--- START ---
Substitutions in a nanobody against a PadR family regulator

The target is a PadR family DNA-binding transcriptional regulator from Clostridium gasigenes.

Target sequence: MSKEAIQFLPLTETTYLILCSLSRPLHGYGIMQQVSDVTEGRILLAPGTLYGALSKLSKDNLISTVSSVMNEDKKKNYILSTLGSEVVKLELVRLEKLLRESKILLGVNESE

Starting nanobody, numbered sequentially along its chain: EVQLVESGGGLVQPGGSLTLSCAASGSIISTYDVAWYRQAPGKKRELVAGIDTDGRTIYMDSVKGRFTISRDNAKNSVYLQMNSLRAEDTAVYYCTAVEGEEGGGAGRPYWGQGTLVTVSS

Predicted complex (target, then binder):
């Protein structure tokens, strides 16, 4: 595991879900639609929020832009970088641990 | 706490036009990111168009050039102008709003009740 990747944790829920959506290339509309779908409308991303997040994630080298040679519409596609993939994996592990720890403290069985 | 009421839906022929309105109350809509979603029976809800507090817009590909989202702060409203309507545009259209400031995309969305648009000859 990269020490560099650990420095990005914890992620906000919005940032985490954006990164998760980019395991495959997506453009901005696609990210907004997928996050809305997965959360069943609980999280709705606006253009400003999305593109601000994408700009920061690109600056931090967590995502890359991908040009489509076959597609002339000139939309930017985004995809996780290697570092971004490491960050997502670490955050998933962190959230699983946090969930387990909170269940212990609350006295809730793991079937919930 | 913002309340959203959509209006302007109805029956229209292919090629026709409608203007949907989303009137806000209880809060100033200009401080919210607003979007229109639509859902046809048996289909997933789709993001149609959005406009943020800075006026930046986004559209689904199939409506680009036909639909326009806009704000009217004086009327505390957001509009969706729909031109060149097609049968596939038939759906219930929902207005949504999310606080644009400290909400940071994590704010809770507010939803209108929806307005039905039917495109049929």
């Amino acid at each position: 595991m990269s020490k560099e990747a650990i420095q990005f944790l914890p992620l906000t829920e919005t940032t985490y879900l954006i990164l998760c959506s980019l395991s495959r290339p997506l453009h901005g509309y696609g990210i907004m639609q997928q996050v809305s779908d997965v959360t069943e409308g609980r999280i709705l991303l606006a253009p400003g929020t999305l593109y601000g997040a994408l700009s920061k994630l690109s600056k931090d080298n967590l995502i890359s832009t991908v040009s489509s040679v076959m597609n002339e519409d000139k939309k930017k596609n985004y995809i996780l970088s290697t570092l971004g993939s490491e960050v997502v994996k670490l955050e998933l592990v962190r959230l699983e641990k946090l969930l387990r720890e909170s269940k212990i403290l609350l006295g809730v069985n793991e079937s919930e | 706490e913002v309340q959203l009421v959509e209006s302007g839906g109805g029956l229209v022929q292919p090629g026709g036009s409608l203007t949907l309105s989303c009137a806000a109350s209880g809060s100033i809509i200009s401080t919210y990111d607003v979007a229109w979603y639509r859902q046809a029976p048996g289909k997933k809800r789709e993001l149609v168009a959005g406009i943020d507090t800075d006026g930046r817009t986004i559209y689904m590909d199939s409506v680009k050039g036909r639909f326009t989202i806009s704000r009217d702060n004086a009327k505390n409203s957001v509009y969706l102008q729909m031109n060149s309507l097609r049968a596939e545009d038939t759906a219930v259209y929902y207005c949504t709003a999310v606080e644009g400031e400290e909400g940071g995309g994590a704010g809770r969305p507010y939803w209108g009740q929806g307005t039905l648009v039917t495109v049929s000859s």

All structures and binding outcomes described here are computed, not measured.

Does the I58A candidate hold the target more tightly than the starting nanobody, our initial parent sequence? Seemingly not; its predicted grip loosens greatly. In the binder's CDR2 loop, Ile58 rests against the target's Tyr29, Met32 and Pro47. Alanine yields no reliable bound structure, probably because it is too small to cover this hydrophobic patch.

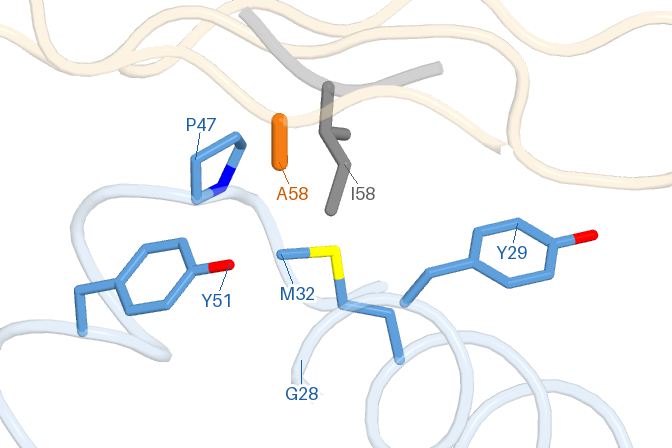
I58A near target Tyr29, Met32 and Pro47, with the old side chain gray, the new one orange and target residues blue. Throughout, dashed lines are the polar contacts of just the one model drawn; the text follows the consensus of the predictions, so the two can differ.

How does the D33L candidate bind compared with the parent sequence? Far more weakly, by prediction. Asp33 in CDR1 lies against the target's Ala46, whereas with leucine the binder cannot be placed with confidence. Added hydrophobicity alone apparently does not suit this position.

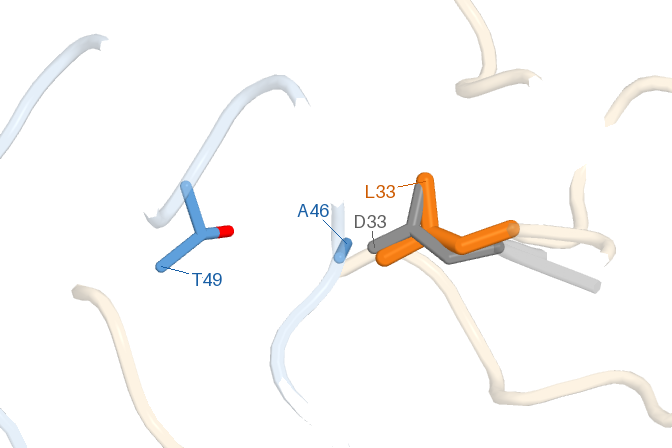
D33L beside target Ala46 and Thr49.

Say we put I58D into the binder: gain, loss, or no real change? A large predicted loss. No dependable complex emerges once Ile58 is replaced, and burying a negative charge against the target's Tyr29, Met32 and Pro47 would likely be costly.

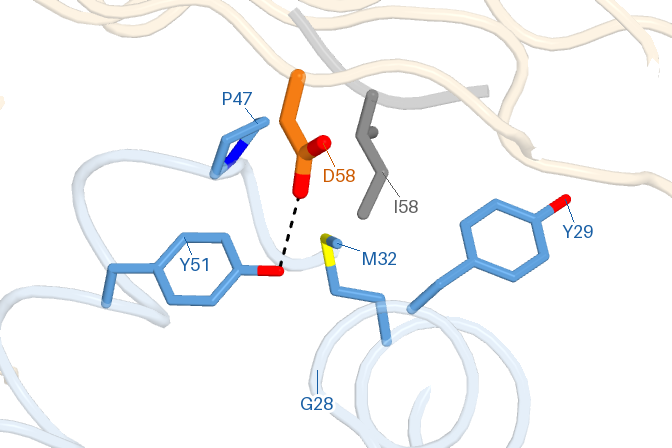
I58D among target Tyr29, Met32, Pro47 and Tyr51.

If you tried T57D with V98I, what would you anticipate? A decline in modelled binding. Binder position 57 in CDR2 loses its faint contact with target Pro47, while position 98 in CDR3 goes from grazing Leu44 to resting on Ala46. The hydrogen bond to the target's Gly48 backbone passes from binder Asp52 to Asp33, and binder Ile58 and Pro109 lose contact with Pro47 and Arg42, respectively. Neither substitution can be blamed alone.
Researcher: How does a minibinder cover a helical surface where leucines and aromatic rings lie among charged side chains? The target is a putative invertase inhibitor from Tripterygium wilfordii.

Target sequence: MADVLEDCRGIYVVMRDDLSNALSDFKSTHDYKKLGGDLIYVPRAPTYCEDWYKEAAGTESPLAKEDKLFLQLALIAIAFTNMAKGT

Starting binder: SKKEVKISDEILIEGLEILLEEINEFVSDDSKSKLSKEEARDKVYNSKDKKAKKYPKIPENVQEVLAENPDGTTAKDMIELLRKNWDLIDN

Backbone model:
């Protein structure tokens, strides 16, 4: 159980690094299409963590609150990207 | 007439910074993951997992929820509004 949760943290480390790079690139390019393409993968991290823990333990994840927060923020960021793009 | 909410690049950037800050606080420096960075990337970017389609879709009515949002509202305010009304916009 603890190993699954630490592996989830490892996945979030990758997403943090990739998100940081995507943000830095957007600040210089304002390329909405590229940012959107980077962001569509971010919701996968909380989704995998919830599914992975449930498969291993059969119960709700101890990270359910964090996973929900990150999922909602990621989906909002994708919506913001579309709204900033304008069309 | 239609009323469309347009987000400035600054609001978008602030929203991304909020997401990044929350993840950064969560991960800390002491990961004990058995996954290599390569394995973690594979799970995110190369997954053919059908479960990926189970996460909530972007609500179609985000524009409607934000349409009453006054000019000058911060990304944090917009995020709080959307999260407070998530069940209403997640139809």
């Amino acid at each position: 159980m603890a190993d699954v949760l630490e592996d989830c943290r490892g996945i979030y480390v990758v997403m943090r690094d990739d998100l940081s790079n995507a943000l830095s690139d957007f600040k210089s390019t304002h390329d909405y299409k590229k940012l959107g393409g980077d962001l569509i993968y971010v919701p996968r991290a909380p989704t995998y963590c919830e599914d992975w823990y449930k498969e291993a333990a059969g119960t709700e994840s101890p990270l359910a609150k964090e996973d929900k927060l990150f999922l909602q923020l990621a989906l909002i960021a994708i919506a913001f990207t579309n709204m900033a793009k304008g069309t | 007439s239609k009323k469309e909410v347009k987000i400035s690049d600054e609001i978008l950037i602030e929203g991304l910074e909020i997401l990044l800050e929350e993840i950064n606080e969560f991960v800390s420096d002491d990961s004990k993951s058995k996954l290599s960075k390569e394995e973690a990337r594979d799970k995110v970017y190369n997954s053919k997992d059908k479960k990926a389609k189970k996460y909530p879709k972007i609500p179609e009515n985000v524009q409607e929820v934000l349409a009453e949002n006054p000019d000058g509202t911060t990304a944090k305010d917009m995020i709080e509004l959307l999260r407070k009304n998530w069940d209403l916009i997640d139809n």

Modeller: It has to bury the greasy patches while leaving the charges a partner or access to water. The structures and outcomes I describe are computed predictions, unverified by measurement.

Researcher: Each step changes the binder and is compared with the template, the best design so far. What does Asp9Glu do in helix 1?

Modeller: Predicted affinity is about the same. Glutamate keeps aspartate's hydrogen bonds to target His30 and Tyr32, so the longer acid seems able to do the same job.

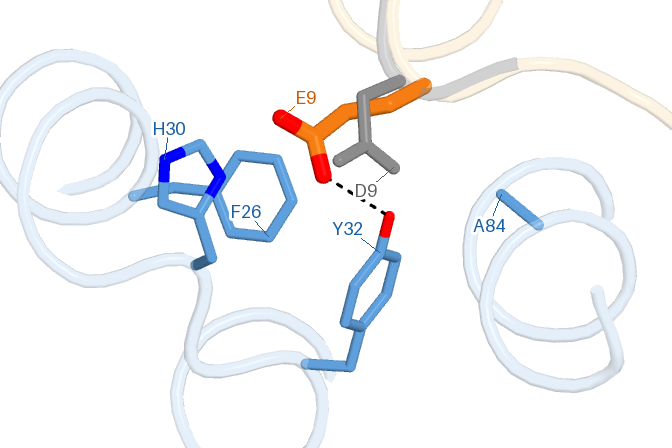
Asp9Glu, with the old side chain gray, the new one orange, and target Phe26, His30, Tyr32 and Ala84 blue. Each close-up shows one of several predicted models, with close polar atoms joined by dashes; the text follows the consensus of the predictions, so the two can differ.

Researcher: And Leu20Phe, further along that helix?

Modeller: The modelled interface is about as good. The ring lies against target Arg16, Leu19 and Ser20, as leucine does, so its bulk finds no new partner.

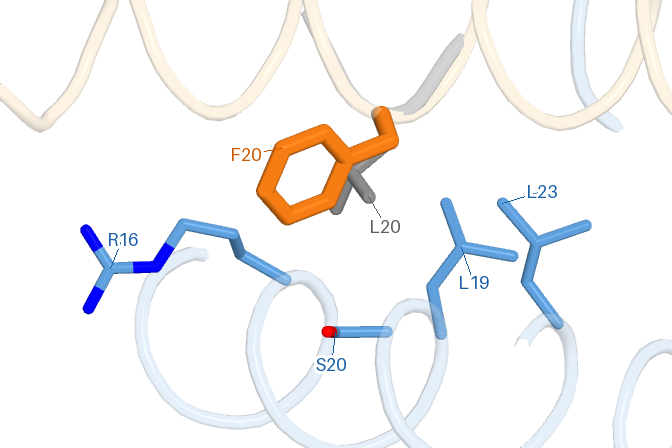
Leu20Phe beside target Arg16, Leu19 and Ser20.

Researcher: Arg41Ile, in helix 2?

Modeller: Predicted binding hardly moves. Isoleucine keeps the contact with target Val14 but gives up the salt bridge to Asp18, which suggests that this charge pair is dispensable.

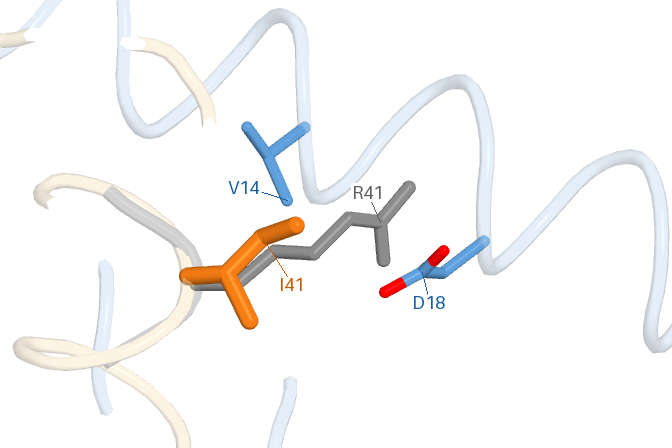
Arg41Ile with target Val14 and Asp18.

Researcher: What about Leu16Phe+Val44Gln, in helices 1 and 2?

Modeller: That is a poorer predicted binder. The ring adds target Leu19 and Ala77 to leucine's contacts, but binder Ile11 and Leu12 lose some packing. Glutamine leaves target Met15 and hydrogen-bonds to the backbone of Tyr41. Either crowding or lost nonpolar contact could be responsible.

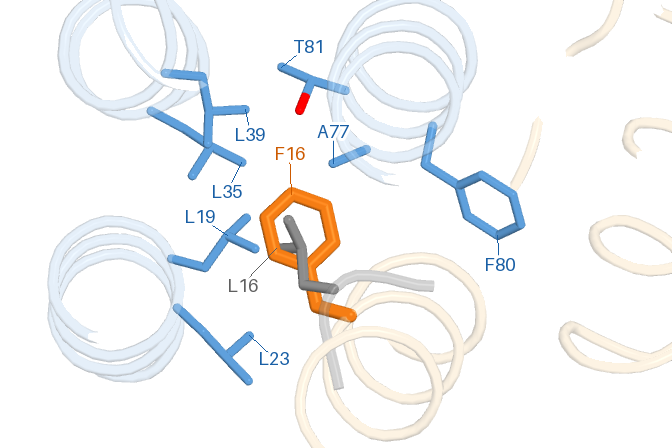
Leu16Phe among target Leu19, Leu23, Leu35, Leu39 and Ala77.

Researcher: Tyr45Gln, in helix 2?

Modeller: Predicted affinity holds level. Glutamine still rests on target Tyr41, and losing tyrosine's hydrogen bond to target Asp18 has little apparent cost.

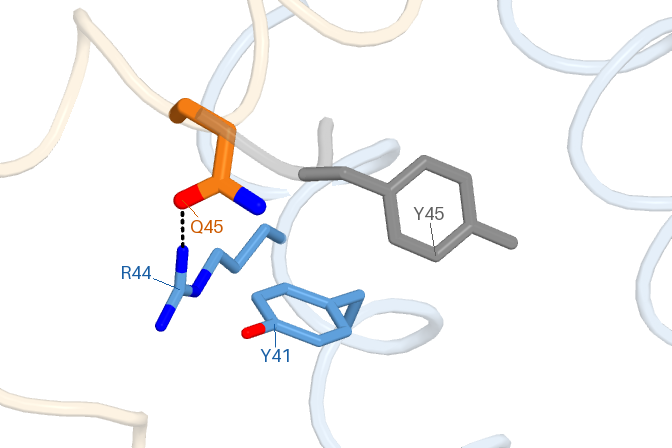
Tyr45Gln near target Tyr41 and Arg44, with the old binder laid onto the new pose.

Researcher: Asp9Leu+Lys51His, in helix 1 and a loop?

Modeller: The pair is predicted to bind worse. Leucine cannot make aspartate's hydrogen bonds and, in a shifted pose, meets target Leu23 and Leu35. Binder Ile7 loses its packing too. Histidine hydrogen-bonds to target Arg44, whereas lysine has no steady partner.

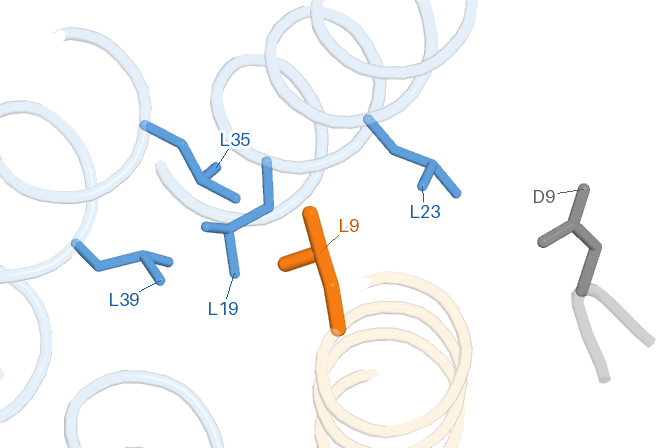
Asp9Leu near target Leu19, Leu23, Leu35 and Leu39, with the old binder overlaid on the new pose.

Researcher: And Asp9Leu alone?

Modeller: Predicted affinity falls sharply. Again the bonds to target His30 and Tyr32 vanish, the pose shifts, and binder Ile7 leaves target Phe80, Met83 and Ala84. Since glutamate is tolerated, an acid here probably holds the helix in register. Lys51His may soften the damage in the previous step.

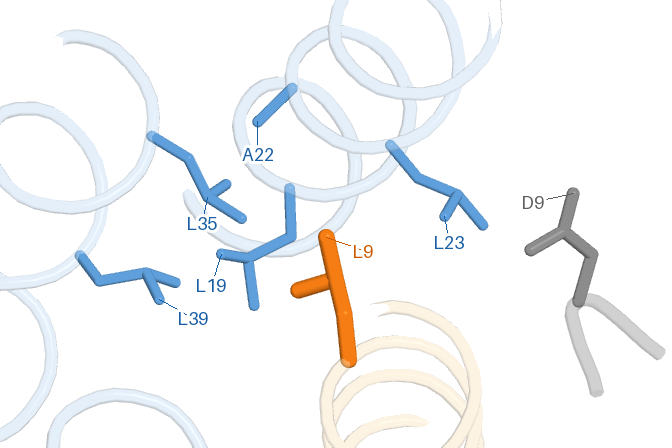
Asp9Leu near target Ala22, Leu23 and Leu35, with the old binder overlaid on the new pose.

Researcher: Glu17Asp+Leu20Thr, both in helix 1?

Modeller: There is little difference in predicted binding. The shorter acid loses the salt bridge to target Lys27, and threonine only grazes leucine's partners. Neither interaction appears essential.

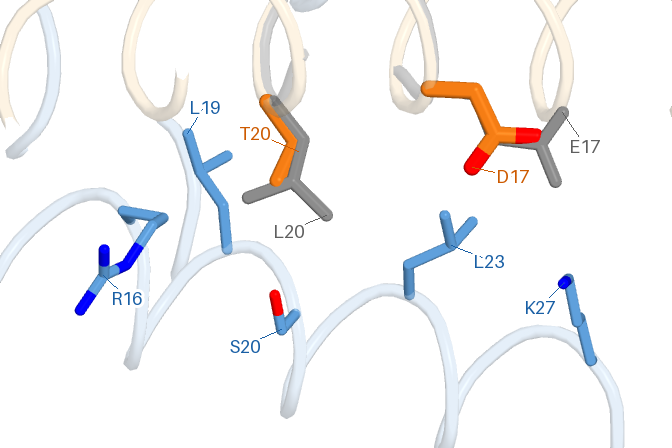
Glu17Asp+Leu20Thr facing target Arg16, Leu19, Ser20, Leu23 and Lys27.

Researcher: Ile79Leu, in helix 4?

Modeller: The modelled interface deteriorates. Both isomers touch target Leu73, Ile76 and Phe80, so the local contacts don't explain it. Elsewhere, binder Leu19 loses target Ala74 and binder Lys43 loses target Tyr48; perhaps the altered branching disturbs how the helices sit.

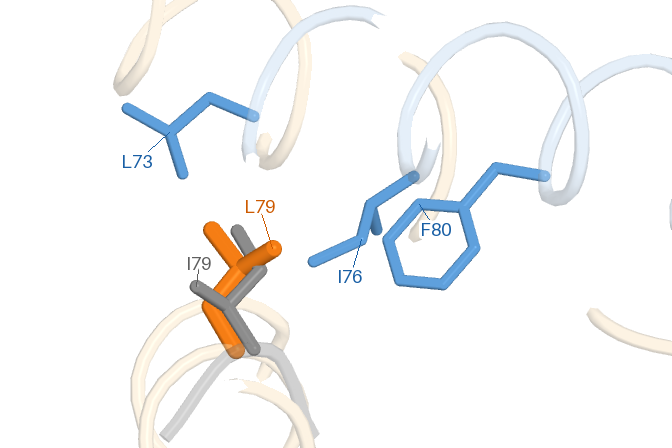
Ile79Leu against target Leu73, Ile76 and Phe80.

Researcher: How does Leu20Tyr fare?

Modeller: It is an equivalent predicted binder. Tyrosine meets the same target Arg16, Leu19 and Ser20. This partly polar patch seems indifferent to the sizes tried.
--- END ---
* _Work task_
If a line of the entries holds the word "same", copy it out.

* _Output of the task_
Modeller: Predicted affinity is about the same. Glutamate keeps aspartate's hydrogen bonds to target His30 and Tyr32, so the longer acid seems able to do the same job.
Modeller: It is an equivalent predicted binder. Tyrosine meets the same target Arg16, Leu19 and Ser20. This partly polar patch seems indifferent to the sizes tried.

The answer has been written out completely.